Die Menschen sterben meist unbemerkt und unter erbärmlichen Umständen. 1991 waren es mehr als je zuvor, über 2000. In diesem Jahr könnten es wieder so viele oder sogar mehr werden. Es gibt keinen signifikanten Anstieg, doch ist klar: Das Problem der Drogentoten bleibt. Die Zahl der Todesfälle zu verringern ist eines der Ziele, die mit dem ersten "Heroinmodell" in Deutschland erreicht werden sollen. Es soll durch kontrollierte Abgabe der härtesten Droge vor allem schwerst süchtigen Menschen den Alltag erleichtern, ihnen den Druck der täglichen Beschaffung nehmen. Am Mittwoch wurde unter der Federführung des Bundesgesundheitsministeriums eine entsprechende Vereinbarung unterzeichnet.

Um das Projekt ist lange gerungen worden. Jetzt haben Niedersachsen, Hamburg, Nordrhein-Westfalen und Hessen zugestimmt. Auch einzelne Städte sind dabei, Bonn, Frankfurt, Hannover, Karlsruhe, Köln und München. Berlin stand lange auf der Liste, hat sich aber noch unter der alten Regierung dagegen entschieden. Stoff vom Staat - dem früheren Innensenator Eckart Werthebach roch das Vorhaben zu streng nach permissiver Drogenpolitik. Grafik: Rauschgifttote in Deutschland Dieses Tabu wird im Februar nächsten Jahres gebrochen. Bis dahin werden 1120 geeignete Probanden gesucht. Sie müssen mindestens 23 Jahre alt und seit fünf Jahren opiatabhängig sein. Gesucht wird nicht, wer mit seiner Sucht leben, wer sie sich leisten kann. Gesucht werden die Kranken, mit psychischen und physischen Auffälligkeiten. Menschen, die "alle sozialen, beruflichen und seelischen Perspektiven verloren haben", wie die Bundes-Drogenbeauftragte, Marion Caspers-Merk, zum Projekt sagte.

Das Vorhaben geht von etwa 120 000 Menschen aus, die in der Bundesrepublik regelmäßig Heroin konsumieren. Rund 40 Prozent davon seien in Behandlung, vor allem mit den Ersatzstoffen Methadon und Codein, zehn Prozent im richtigen Entzug. Die verbleibende Hälfte nennt die Studie die "nicht Erreichbaren". Ihnen soll mit der Heroinabgabe geholfen werden. Die Hälfte der Probanden bekommt ab Februar bis zu drei Mal täglich maximal 400 Milligramm Heroin, für die Nacht ist eine Dosis Methadon vorgesehen. Die andere Hälfte, die so genannte Kontrollgruppe, bleibt bei Methadon. Therapien und Gespräche sollen die Behandlung begleiten.

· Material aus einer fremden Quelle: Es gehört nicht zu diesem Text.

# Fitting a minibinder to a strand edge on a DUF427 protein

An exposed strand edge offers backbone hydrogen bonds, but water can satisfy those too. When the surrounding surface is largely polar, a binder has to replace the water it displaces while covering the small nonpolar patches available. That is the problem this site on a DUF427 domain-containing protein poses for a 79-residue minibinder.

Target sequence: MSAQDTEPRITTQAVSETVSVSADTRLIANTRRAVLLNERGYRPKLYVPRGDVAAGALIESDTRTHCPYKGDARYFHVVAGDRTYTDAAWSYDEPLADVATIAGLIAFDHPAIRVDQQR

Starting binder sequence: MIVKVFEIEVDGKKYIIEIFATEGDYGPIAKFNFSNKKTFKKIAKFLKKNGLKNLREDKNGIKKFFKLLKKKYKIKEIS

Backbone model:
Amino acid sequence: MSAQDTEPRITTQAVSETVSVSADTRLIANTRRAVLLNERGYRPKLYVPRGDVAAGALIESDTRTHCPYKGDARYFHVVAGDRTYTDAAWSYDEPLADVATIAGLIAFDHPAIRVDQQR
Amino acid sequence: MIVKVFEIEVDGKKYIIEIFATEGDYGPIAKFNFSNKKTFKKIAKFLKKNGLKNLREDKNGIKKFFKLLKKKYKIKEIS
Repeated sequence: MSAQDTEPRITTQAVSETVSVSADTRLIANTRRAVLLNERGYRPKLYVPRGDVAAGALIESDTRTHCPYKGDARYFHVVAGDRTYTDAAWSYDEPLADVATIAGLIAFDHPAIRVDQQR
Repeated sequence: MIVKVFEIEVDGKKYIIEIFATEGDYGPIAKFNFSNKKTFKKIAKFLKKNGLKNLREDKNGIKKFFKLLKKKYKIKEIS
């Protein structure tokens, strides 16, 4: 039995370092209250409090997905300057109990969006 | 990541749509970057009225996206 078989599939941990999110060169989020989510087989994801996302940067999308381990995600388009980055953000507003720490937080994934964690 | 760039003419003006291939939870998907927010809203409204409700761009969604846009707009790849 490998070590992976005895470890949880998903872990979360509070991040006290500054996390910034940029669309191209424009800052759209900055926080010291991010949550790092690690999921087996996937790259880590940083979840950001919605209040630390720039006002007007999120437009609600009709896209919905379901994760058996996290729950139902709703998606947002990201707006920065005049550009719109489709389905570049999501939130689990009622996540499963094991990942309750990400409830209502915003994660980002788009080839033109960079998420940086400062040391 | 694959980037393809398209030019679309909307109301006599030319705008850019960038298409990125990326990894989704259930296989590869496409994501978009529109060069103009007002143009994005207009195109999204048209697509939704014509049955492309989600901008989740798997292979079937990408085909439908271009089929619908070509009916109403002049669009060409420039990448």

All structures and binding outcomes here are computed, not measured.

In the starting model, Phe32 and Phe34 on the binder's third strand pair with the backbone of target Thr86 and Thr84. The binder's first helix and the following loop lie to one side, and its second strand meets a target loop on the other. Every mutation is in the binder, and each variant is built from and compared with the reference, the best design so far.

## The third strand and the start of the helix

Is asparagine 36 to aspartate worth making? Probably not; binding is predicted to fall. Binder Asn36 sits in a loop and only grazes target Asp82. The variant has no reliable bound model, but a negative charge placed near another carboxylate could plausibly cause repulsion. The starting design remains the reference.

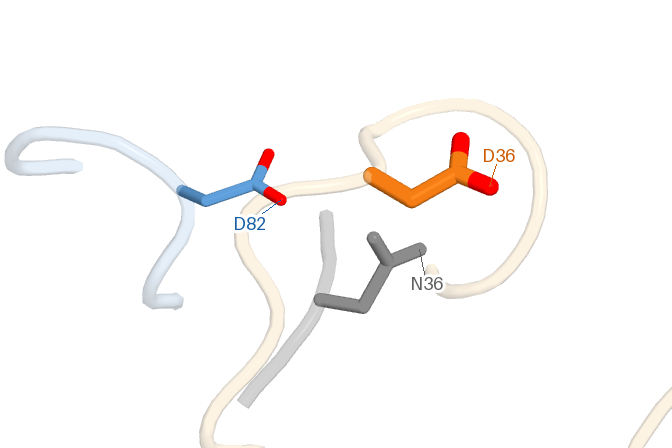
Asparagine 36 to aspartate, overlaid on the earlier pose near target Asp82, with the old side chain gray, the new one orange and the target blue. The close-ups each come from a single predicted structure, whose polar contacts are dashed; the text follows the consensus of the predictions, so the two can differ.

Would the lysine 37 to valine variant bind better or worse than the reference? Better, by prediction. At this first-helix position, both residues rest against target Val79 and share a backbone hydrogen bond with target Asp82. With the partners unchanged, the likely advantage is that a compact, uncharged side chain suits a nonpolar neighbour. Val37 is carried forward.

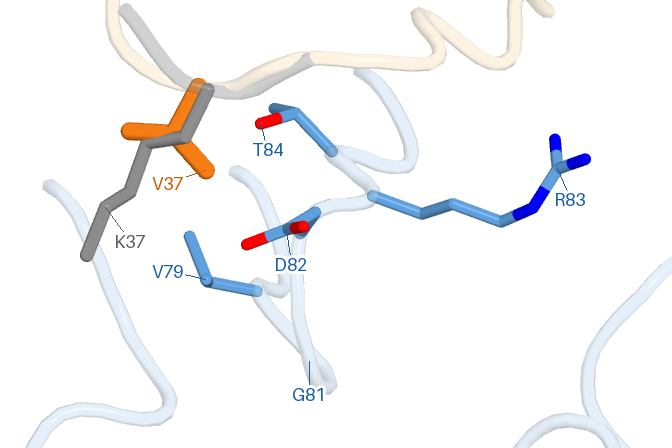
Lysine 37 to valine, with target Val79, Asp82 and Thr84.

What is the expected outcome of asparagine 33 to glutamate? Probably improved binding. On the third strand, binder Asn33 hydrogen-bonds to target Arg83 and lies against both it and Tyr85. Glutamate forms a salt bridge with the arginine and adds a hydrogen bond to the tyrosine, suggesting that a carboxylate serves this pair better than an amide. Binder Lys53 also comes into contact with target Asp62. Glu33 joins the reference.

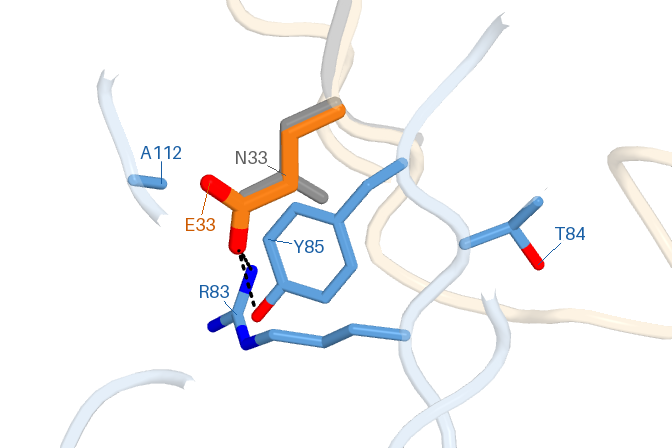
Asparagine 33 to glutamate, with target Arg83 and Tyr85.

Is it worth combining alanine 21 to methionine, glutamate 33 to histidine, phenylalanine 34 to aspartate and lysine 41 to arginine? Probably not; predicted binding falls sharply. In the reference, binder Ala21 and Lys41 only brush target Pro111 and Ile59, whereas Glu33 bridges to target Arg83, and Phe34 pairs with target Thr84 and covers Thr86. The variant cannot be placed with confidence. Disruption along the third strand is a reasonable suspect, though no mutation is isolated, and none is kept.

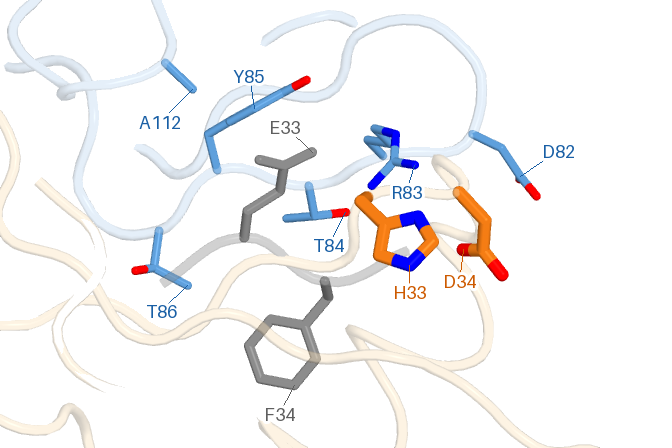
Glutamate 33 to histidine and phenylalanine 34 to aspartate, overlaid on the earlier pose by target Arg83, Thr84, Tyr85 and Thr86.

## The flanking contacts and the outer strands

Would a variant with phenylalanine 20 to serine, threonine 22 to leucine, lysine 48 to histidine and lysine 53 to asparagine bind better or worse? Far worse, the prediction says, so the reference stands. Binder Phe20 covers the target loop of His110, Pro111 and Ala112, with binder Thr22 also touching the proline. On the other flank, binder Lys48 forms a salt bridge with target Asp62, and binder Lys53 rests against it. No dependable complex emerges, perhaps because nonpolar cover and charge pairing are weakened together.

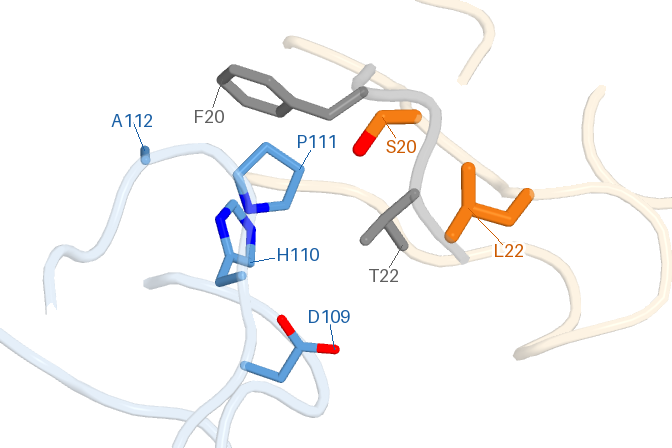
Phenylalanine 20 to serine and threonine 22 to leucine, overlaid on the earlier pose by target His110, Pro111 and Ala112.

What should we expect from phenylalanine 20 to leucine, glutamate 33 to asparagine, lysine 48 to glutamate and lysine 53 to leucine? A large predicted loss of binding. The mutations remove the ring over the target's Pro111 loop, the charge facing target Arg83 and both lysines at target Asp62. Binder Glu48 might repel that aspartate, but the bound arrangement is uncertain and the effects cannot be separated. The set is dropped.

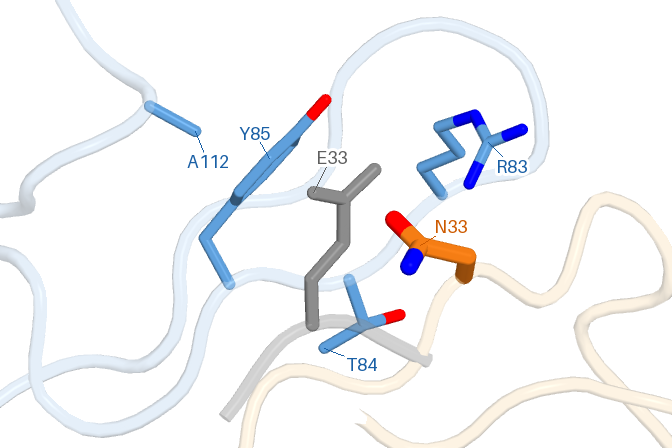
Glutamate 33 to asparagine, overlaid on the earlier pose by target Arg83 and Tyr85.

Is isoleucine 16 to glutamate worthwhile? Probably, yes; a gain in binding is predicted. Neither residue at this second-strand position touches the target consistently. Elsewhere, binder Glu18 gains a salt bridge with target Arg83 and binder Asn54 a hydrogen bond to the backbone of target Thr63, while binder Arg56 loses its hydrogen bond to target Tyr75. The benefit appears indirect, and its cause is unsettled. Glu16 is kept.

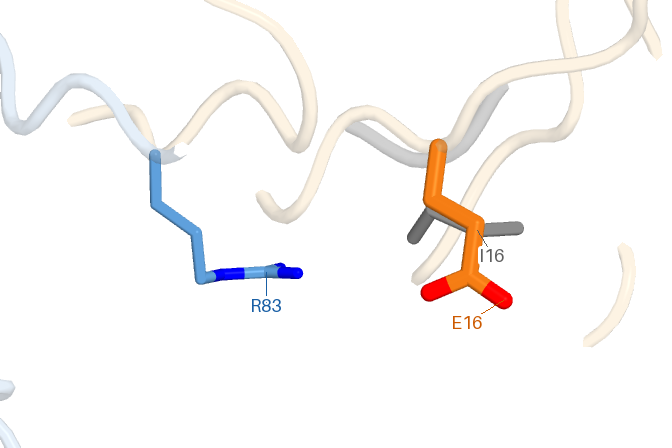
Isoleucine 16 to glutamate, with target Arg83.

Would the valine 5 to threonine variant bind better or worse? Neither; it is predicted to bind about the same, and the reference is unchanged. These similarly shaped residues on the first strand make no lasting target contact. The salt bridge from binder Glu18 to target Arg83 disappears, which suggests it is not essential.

Die klinische Studie dauert zwei Jahre. Verläuft sie erfolgreich, zeigt sich also eine Überlegenheit der Heroinabgabe gegenüber der konventionellen Substitutionstherapie, können die Probanden auch danach Heroin bekommen.

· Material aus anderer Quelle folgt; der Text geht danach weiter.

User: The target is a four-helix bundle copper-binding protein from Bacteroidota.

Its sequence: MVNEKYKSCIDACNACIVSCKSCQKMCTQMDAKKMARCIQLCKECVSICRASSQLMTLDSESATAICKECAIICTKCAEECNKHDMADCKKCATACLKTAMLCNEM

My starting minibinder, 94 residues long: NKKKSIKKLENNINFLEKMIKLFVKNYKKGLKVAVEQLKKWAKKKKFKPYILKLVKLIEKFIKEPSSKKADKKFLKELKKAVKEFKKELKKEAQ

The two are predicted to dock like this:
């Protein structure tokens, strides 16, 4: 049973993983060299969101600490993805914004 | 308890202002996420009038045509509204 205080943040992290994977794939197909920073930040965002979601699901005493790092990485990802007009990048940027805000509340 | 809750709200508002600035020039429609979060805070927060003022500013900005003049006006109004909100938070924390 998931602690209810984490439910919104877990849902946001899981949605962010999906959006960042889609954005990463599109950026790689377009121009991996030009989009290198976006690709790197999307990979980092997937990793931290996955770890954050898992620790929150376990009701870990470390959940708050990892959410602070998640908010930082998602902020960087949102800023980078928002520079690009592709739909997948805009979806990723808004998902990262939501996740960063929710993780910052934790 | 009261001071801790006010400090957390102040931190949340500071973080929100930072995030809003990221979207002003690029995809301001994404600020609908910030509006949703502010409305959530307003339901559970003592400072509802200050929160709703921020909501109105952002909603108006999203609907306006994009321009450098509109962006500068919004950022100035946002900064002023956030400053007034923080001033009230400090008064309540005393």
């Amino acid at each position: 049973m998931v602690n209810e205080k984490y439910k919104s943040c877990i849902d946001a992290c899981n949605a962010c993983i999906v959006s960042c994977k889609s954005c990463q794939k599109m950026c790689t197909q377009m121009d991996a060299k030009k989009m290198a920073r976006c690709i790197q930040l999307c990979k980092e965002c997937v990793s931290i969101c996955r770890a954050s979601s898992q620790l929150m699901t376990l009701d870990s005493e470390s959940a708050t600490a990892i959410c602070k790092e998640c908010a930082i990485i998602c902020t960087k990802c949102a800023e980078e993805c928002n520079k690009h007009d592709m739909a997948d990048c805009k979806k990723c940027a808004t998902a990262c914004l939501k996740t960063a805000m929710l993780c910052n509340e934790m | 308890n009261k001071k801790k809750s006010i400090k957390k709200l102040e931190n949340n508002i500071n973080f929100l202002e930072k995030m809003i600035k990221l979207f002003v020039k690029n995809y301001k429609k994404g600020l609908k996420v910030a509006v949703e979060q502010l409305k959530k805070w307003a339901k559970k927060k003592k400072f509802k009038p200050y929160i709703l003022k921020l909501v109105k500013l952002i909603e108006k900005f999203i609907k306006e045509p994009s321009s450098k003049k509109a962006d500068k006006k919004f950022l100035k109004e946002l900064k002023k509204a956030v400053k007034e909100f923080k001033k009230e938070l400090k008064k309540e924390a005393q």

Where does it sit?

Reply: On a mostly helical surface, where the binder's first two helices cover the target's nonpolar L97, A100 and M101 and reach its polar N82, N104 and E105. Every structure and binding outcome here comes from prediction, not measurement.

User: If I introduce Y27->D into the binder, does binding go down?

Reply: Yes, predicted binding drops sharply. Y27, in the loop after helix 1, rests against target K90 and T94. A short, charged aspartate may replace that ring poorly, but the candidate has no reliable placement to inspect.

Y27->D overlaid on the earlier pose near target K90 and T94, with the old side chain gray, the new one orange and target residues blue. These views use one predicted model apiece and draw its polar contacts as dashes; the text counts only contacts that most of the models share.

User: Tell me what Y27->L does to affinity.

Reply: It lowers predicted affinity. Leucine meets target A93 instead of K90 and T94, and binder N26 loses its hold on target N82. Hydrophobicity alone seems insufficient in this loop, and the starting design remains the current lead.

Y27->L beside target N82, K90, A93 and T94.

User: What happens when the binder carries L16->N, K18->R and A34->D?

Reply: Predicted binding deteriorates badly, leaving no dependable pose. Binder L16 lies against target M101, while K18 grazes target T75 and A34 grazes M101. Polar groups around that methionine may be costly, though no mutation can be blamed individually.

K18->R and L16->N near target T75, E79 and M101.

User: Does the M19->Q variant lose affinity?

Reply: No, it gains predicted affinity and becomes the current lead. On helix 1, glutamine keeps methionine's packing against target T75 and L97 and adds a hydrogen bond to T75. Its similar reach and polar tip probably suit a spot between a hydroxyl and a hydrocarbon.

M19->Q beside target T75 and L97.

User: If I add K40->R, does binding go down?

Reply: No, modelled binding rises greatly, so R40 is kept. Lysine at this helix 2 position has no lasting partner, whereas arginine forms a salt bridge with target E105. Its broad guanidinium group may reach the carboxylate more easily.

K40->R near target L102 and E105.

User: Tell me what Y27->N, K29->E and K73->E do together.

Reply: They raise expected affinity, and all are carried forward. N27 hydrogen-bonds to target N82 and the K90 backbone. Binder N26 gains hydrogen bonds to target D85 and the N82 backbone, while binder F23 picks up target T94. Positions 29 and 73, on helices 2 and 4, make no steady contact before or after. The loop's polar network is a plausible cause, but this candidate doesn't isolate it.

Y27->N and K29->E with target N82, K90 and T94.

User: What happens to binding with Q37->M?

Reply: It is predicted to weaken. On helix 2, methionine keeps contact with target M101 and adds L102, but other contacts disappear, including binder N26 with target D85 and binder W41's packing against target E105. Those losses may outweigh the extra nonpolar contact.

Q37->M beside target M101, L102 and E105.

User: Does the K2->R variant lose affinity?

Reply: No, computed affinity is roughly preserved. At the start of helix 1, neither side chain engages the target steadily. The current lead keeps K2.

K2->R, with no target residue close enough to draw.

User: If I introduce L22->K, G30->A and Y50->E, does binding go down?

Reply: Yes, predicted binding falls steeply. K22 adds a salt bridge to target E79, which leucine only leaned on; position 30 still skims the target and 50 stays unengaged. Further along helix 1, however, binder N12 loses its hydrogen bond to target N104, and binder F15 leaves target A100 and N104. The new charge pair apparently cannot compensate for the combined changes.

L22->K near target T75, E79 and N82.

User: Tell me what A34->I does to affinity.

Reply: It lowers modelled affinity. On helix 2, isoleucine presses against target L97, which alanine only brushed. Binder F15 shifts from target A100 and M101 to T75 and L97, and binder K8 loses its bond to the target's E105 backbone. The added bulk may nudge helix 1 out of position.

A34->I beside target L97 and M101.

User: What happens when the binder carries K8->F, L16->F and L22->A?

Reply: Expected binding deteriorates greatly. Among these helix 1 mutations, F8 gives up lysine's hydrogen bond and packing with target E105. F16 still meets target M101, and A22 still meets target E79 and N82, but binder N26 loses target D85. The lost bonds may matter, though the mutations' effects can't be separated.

Als Vorbild gilt die Schweiz. Dort läuft ein ähnliches Experiment. Die Kriminalität habe deutlich abgenommen, die Lebensumstände der Abhängigen hätten sich deutlich gebessert, meldet das Gesundheitsamt. "Aber wir interpretieren die Ergebnisse anders", sagt Christoph Spindler vom bayerischen Gesundheitsministerium. Heroin vom Staat sei "kein Weg aus der Sucht". Ob dies stimmt, kann die Münchner Staatskanzlei bald vor ihrer Tür studieren.